Following unsuccessful negotiations between the parties over Nevada Power's Section 9 claim, Beaver Creek filed this diversity action in the District of Utah in October 1987. In an amended complaint Beaver Creek sought, in part, a ruling by a declaratory judgment that Nevada Power was not entitled to relief under the Equity Clause. I R.Doc. 86.

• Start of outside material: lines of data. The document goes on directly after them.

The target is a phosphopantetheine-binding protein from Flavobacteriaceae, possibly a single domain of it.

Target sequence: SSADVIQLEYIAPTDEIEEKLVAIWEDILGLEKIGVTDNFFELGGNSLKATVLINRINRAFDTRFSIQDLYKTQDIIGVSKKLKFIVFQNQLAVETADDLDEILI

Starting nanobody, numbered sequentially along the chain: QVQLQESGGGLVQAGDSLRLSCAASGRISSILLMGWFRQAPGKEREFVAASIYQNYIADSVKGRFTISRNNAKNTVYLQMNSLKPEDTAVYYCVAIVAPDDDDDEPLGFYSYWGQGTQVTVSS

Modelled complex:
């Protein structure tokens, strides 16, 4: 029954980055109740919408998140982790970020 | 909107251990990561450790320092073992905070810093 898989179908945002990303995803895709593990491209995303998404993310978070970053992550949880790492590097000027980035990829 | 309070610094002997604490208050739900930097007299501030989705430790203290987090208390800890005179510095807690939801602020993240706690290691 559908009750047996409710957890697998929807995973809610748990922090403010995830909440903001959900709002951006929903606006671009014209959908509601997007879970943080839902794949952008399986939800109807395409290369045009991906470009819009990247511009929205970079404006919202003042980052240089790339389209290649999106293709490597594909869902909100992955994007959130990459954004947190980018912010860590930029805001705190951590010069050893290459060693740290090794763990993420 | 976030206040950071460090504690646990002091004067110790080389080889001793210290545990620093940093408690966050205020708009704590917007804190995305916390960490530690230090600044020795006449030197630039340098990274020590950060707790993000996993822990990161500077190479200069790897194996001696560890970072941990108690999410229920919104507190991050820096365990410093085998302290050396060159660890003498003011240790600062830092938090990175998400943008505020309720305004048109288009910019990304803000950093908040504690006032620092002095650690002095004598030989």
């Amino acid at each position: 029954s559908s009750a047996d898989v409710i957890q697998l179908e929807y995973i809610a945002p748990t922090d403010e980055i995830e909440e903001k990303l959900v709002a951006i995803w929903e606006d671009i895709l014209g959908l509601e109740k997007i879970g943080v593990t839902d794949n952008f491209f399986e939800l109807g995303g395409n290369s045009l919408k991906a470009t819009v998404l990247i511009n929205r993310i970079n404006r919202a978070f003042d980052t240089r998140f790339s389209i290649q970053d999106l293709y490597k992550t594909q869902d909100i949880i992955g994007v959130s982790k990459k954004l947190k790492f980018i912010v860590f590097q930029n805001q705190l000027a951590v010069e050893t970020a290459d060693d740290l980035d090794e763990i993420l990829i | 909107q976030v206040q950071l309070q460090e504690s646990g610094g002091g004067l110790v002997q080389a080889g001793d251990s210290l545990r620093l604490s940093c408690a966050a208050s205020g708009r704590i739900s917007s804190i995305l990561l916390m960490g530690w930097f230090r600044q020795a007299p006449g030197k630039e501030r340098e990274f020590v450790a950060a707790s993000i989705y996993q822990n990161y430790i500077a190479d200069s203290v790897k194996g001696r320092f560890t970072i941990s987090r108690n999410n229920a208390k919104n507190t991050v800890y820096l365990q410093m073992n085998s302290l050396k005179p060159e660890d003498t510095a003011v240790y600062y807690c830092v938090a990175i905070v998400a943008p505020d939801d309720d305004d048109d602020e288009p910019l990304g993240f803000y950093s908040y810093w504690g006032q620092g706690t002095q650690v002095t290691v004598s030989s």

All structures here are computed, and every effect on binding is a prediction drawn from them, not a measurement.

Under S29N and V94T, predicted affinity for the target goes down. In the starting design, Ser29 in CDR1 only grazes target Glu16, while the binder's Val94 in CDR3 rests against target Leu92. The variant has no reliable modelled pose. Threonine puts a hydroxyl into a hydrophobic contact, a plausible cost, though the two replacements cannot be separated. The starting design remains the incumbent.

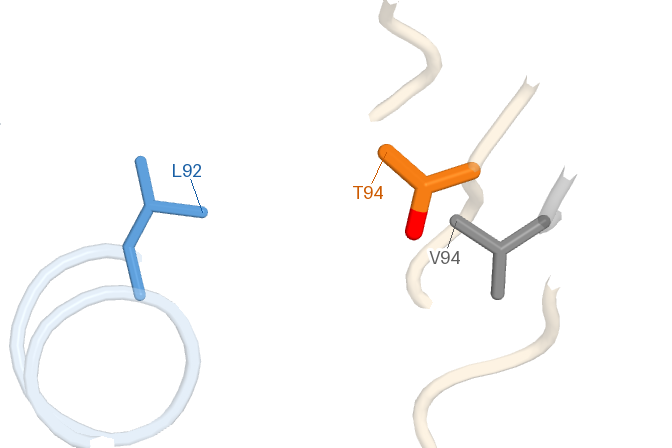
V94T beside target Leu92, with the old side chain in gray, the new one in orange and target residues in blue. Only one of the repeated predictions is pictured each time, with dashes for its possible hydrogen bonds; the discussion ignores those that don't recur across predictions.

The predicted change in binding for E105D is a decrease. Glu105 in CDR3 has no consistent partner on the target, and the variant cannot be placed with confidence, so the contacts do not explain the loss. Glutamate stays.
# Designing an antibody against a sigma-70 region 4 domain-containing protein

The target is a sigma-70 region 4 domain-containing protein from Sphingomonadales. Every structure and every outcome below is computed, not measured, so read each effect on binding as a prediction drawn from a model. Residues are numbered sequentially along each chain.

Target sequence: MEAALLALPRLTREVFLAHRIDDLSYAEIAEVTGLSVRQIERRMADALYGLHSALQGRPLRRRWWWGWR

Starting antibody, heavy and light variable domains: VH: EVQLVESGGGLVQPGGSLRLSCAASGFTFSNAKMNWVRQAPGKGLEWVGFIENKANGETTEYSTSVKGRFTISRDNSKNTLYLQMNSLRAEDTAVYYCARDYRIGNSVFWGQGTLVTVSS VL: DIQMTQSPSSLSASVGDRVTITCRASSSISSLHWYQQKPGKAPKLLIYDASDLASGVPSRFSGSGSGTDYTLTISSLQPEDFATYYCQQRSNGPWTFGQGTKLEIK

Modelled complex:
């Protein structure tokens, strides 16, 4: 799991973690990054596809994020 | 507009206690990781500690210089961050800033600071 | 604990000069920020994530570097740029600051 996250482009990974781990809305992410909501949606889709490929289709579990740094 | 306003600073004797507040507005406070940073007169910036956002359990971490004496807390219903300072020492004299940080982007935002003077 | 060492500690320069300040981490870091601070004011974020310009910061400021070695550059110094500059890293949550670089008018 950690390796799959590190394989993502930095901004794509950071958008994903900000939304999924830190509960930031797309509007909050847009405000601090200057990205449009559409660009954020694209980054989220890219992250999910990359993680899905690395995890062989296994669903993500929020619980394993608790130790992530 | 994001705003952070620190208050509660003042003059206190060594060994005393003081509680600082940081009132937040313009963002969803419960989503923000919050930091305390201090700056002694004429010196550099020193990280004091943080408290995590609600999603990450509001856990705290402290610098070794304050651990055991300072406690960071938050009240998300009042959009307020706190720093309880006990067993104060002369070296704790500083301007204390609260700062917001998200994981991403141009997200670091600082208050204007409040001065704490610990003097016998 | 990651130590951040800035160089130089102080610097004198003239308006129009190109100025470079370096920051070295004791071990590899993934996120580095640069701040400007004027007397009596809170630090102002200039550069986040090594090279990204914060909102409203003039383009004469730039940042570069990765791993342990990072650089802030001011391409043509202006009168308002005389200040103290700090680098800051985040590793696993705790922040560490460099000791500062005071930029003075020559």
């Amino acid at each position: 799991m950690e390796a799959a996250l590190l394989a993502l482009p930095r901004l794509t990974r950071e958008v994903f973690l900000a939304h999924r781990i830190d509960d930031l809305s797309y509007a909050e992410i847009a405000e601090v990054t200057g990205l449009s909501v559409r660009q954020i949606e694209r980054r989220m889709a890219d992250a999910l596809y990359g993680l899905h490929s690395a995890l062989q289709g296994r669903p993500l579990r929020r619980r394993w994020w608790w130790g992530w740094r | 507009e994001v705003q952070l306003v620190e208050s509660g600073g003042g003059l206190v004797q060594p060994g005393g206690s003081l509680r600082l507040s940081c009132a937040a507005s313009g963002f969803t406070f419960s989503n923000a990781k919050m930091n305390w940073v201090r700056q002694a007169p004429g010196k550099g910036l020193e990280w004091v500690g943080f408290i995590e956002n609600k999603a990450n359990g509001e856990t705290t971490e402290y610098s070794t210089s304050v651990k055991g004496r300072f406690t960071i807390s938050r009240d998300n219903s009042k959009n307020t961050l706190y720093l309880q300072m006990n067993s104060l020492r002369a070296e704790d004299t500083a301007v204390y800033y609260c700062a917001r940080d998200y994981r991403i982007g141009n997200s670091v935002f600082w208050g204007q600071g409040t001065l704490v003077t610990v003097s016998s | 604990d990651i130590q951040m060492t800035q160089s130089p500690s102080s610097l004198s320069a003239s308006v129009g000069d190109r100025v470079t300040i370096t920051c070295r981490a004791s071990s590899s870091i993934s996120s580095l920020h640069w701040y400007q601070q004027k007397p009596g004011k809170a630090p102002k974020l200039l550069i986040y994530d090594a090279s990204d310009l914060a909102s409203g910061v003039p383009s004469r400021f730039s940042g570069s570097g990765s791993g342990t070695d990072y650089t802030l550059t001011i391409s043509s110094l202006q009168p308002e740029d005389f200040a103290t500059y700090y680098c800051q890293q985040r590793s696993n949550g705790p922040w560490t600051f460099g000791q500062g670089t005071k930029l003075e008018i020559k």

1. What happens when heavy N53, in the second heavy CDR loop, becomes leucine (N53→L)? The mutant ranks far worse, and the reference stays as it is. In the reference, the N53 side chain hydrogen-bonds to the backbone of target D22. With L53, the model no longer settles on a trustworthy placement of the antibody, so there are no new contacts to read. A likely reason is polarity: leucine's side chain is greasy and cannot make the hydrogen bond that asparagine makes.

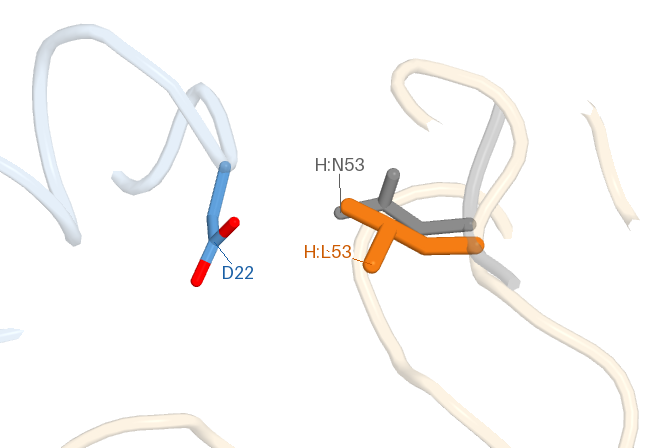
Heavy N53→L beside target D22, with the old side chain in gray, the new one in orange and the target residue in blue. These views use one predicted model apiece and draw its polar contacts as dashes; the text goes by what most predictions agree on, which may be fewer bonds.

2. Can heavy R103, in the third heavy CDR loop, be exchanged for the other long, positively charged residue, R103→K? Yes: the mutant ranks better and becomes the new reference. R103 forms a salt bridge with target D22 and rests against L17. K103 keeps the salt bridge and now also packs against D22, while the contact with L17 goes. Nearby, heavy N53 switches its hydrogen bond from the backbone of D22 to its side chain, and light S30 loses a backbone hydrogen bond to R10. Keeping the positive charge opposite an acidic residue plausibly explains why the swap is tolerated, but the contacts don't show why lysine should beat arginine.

In an unpublished Memorandum Decision and Order the district court decided that summary judgment interpreting the agreement was appropriate because the contract language was unambiguous as a matter of law. Without considering extrinsic evidence, the district court interpreted the Equity Clause as encompassing two categories of inequity claims: "one based on defects or omissions in the Agreement and one based upon supervening conditions, circumstances or events." III R.Doc. 141, at 8. The court concluded that Nevada Power had not presented valid claims within either category. The district court then entered final judgment in favor of Beaver Creek. Id. Doc. 163.2

We review a district court's ruling on a motion for summary judgment de novo, applying the same standard that the district judge used. Osgood v. State Farm Mut. Auto Ins. Co., 848 F.2d 141, 143 (10th Cir.1988). On summary judgment, we view all proffered summary judgment materials in the light most favorable to the non-moving party. Id. Summary judgment is proper only if the moving party has shown that there are no genuine issues of material fact and that it is entitled to judgment as a matter of law. Fed.R.Civ.P. 56(c).

II

Nevada Power contends that summary judgment was improper because it proffered extrinsic evidence of the parties' intent that created genuine issues of material fact over the meaning of the contract language. However, under the general rules of contract interpretation that Utah follows, a court must attempt to determine the intended meaning of a contract from the plain language of the instrument before considering extrinsic evidence about the parties' intended meaning. See, e.g., Plateau Mining Co. v. Utah Div. of State Lands & Forestry, 802 P.2d 720, 725 (Utah 1990); Utah Valley Bank v. Tanner, 636 P.2d 1060, 1061-62 (Utah 1981). If the meaning of a contract is clear and unambiguous, extrinsic evidence generally is not admissible to explain the parties' intent. E.g., Faulkner v. Farnsworth, 665 P.2d 1292, 1293 (Utah 1983). Thus, we must address first the district court's ruling that the contract language was unambiguous as a matter of law. See, e.g., Gomez v. American Elec. Power Serv.